Time-resolved spectrometer with a single photon counting technique and its application

Abstract

A time-resolved spectrometer was made with a singlephoton counting technique. This instrument is suitable for measuring fluorescence lifetime and transient behavior of fluorescence. And the time-resolved emission spectrum of a spark discharge is also recorded. The light source and fluorescence were dispersed with a small monochromator. In a single photon counting technique, the time of the emission of individual fluorescence photon is measured electronically with Ortec 437 A time to amplitude converter(TAC), the reference time zero being the initial rise of current pulse related in time to the pulsed light. The time-distribution of single photons is accumlated with NAIG D161 and D171 multichannel pulse height analyzer. RCA 8850 photomultiplier was used for detecting single photons. The time-resolution obtained experimentally was about 0.1 nsec. The pulsed light source which is simple to be constructed and its use was developed. This lamp filled with air or hydrogen at 1 atm was opereated in a relaxiation mode at a usual repetition rate of 10 kHz.
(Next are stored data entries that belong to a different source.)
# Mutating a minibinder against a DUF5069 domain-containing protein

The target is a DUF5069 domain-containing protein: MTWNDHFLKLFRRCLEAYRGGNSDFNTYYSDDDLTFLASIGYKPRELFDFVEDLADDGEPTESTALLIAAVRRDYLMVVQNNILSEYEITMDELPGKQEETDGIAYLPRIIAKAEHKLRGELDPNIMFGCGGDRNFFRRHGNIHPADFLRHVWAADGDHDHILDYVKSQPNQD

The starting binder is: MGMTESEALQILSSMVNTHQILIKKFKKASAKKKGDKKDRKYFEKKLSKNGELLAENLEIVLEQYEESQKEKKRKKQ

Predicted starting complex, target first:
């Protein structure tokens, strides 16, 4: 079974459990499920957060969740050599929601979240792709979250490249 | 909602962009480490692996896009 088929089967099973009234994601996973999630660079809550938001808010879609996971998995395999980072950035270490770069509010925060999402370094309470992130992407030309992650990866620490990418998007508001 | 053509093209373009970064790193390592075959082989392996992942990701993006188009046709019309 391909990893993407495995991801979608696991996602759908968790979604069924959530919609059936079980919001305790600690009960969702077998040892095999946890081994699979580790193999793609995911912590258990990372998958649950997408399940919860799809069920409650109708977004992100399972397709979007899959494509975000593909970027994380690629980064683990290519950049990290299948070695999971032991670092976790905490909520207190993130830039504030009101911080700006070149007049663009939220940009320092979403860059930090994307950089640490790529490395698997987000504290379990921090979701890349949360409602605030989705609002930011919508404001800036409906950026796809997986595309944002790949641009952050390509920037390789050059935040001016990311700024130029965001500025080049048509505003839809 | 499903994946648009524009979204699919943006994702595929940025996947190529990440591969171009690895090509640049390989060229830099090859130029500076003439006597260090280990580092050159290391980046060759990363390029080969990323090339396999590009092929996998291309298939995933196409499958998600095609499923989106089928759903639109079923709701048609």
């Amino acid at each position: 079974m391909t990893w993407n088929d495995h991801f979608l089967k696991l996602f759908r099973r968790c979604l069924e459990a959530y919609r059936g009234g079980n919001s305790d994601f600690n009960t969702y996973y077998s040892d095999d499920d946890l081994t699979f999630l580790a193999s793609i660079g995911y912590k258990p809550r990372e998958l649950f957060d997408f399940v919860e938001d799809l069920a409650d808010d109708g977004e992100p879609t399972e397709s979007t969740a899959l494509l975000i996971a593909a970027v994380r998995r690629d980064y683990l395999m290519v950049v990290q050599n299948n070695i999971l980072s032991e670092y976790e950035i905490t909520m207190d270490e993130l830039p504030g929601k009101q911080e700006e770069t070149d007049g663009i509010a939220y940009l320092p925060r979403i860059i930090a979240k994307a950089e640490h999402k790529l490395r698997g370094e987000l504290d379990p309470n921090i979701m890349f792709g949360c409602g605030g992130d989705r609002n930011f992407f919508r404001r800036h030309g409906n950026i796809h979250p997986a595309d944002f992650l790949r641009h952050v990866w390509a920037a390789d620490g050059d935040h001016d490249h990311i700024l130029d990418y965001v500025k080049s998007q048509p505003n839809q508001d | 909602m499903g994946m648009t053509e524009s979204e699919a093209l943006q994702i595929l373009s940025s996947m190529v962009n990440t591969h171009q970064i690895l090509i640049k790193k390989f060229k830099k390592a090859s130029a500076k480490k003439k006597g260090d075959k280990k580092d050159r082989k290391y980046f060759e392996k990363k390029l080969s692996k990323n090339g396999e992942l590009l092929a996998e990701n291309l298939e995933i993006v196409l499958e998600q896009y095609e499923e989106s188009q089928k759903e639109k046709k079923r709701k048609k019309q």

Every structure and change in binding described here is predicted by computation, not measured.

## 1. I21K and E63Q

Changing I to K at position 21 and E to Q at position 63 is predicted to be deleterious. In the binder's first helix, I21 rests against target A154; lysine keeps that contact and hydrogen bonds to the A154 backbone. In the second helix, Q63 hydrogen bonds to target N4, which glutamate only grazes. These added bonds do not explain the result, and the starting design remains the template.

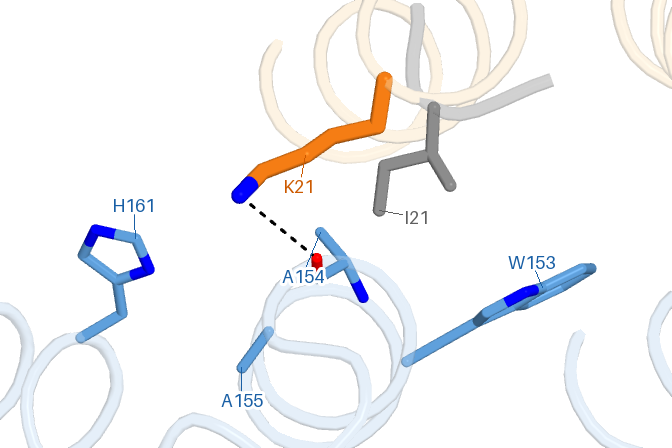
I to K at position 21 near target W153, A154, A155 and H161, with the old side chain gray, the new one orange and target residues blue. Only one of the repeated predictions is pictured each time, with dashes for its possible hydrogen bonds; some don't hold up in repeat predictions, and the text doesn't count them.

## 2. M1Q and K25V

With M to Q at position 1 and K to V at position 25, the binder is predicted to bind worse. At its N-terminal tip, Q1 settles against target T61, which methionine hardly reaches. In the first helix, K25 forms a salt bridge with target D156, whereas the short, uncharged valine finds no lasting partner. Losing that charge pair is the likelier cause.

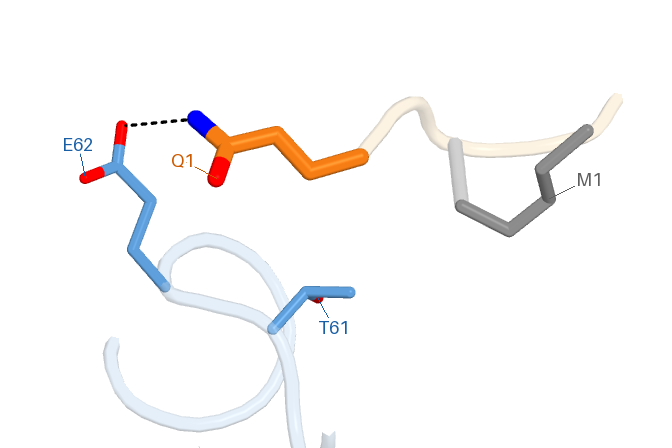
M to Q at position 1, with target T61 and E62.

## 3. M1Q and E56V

The decay time and the width of half-maximum as measured with the above apparatus were 0.5 nsec and 1.5 nsec. In the lamp operated in air, most of the emission is between 300 nm and 400 nm, which is primarily from the C³π-B³π transition of nitrogen.
In this paper, the typical air-filled flash lamp decay and the time-resolved spectrum of the hydrogen flash lamp are shown. The use of the apparatus is illustrated by salicylic acid. At pH4, the fluorescence lifetime was 4.9 nsec, which correspond to that of singly ionized species, whereas in 6 N KOH solution the lifetime of doubly ionized salicylic acid was 3.9 nsec. In organic solvents such as methanol, the decay curve of fluorescence was composed of two exponents. The shorter lifetime was 0.6 nsec and the longer was 4.4 nsec. The shorter lifetime seems to correspond to that of the zwitterion formed due to intramolecular proton transfer in the excited state. The existence of the longer exponent shows that a slight amount of salicylic acid exists as singly ionized species in the ground state.